** Opening Records supplied block **

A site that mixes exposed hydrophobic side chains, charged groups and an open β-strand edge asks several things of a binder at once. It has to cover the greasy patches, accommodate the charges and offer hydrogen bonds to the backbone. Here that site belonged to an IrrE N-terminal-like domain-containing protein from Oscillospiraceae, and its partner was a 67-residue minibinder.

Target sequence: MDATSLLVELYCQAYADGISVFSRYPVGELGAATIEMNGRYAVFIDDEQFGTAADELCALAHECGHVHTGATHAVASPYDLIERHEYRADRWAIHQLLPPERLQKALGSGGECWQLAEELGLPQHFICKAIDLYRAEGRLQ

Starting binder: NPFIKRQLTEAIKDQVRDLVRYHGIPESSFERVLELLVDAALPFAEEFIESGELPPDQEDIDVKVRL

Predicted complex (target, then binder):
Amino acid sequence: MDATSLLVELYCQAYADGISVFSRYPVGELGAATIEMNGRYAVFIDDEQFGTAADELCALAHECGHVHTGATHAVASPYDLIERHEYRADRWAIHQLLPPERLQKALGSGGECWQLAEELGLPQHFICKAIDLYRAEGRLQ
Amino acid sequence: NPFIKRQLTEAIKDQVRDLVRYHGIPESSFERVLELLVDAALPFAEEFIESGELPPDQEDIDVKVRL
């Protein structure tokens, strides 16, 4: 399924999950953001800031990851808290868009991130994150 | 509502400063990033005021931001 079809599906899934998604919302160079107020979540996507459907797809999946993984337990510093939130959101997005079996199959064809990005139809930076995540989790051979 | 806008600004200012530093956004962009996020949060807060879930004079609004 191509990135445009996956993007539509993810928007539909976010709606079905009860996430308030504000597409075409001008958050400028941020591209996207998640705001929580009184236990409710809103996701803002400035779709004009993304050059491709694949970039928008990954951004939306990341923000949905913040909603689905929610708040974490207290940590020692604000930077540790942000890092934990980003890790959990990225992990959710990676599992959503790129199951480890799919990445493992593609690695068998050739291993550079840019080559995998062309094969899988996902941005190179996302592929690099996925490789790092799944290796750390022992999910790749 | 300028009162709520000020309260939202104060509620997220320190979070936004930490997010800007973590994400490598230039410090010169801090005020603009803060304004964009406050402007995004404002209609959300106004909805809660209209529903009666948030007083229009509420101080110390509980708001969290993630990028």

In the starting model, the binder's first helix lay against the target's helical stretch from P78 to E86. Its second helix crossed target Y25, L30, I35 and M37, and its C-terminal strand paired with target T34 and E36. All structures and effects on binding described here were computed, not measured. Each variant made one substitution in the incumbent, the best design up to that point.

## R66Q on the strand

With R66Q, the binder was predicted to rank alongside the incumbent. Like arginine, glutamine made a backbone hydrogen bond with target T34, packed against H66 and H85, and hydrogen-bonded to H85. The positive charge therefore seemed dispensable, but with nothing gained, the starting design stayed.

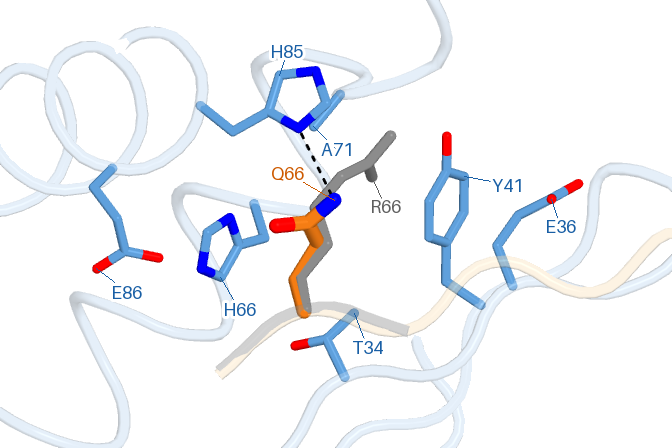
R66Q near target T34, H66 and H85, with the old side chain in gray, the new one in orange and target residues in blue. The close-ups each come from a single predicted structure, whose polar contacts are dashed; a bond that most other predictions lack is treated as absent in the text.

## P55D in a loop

** Closing Records supplied block **
** Opening Records supplied block **

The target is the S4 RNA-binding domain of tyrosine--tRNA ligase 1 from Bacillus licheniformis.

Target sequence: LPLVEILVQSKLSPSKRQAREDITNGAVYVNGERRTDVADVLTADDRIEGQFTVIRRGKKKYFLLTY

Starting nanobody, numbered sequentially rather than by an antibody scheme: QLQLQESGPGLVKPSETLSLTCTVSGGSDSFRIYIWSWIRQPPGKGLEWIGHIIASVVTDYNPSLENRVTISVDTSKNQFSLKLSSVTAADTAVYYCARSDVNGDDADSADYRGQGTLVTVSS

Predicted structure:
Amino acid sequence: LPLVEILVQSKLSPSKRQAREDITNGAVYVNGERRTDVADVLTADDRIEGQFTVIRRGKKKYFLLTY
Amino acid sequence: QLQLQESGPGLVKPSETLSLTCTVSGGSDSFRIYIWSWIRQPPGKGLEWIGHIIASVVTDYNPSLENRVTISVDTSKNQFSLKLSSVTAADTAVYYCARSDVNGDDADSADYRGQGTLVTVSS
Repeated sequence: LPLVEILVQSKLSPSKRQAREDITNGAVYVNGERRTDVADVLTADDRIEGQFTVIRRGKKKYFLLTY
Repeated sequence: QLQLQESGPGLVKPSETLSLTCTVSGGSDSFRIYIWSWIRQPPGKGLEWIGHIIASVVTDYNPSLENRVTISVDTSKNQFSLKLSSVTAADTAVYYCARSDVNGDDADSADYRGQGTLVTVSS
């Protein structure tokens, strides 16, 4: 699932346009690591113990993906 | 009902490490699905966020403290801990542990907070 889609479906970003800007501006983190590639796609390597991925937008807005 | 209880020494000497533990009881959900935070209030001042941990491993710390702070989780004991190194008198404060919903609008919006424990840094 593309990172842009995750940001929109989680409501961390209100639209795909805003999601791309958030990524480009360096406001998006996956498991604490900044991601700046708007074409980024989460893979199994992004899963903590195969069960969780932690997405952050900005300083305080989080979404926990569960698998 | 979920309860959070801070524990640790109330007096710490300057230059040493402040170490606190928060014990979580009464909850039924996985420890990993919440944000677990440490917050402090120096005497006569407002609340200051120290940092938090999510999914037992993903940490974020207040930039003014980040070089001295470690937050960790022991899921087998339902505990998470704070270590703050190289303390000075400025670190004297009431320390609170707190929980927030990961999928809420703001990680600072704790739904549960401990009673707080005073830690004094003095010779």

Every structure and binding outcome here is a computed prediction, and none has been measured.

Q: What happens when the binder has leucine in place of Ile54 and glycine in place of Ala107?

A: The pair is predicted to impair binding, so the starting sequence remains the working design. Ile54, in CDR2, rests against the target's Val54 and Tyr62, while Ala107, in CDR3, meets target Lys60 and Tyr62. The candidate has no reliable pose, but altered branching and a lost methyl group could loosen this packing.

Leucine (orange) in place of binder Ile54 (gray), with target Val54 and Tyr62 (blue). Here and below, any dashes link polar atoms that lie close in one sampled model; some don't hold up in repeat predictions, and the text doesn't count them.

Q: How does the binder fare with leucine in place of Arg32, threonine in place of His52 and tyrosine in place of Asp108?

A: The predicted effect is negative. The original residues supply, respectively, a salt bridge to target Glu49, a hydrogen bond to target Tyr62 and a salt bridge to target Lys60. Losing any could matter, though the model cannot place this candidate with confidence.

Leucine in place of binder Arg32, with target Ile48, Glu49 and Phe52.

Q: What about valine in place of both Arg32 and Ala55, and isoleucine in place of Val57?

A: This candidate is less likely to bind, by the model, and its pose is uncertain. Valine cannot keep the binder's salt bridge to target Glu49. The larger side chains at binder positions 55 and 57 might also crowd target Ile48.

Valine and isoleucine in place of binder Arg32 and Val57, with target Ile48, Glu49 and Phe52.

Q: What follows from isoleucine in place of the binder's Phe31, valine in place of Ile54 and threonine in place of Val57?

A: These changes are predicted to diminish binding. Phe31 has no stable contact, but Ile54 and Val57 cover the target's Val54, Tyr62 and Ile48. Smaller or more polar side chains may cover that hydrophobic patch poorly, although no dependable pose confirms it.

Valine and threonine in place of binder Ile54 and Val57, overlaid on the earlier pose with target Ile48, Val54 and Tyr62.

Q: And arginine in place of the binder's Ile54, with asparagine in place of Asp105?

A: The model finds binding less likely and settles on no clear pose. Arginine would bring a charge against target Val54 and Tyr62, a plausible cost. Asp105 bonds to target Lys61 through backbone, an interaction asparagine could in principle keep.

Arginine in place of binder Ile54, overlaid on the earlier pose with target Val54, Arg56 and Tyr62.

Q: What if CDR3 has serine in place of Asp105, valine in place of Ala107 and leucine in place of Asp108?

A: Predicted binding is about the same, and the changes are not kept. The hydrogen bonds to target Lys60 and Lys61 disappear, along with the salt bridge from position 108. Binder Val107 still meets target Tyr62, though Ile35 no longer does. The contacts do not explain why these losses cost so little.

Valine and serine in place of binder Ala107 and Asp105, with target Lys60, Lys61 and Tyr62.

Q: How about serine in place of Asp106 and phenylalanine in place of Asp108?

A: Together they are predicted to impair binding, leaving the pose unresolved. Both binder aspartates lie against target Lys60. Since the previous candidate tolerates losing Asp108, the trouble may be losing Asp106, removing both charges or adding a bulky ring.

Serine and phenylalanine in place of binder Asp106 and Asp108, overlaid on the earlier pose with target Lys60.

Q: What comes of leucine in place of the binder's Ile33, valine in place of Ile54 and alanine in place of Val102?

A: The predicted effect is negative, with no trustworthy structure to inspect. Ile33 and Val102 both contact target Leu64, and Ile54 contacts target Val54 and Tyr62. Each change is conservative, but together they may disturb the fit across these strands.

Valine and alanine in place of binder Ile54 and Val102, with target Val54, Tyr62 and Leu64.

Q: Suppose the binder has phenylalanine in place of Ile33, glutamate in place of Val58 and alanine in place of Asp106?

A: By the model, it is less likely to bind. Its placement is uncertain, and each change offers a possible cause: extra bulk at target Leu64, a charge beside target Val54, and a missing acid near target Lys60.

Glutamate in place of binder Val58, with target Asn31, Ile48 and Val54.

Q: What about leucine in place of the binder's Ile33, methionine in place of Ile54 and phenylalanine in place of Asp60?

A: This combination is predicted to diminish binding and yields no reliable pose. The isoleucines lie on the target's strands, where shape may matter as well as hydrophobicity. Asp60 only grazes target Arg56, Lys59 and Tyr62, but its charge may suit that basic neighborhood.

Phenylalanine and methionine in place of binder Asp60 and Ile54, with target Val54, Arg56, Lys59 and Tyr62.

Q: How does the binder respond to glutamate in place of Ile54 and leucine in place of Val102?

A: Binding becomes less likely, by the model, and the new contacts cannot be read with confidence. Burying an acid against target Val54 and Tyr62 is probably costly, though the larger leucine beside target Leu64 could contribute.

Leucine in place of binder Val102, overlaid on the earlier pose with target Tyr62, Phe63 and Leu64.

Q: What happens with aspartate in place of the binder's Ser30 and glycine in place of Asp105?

** Closing Records supplied block **

Scan the listing above for the line that has "Every structure and", then copy exactly from that line through the line that has "Q: How does the binder fare".

Every structure and binding outcome here is a computed prediction, and none has been measured.

Q: What happens when the binder has leucine in place of Ile54 and glycine in place of Ala107?

A: The pair is predicted to impair binding, so the starting sequence remains the working design. Ile54, in CDR2, rests against the target's Val54 and Tyr62, while Ala107, in CDR3, meets target Lys60 and Tyr62. The candidate has no reliable pose, but altered branching and a lost methyl group could loosen this packing.

Leucine (orange) in place of binder Ile54 (gray), with target Val54 and Tyr62 (blue). Here and below, any dashes link polar atoms that lie close in one sampled model; some don't hold up in repeat predictions, and the text doesn't count them.

Q: How does the binder fare with leucine in place of Arg32, threonine in place of His52 and tyrosine in place of Asp108?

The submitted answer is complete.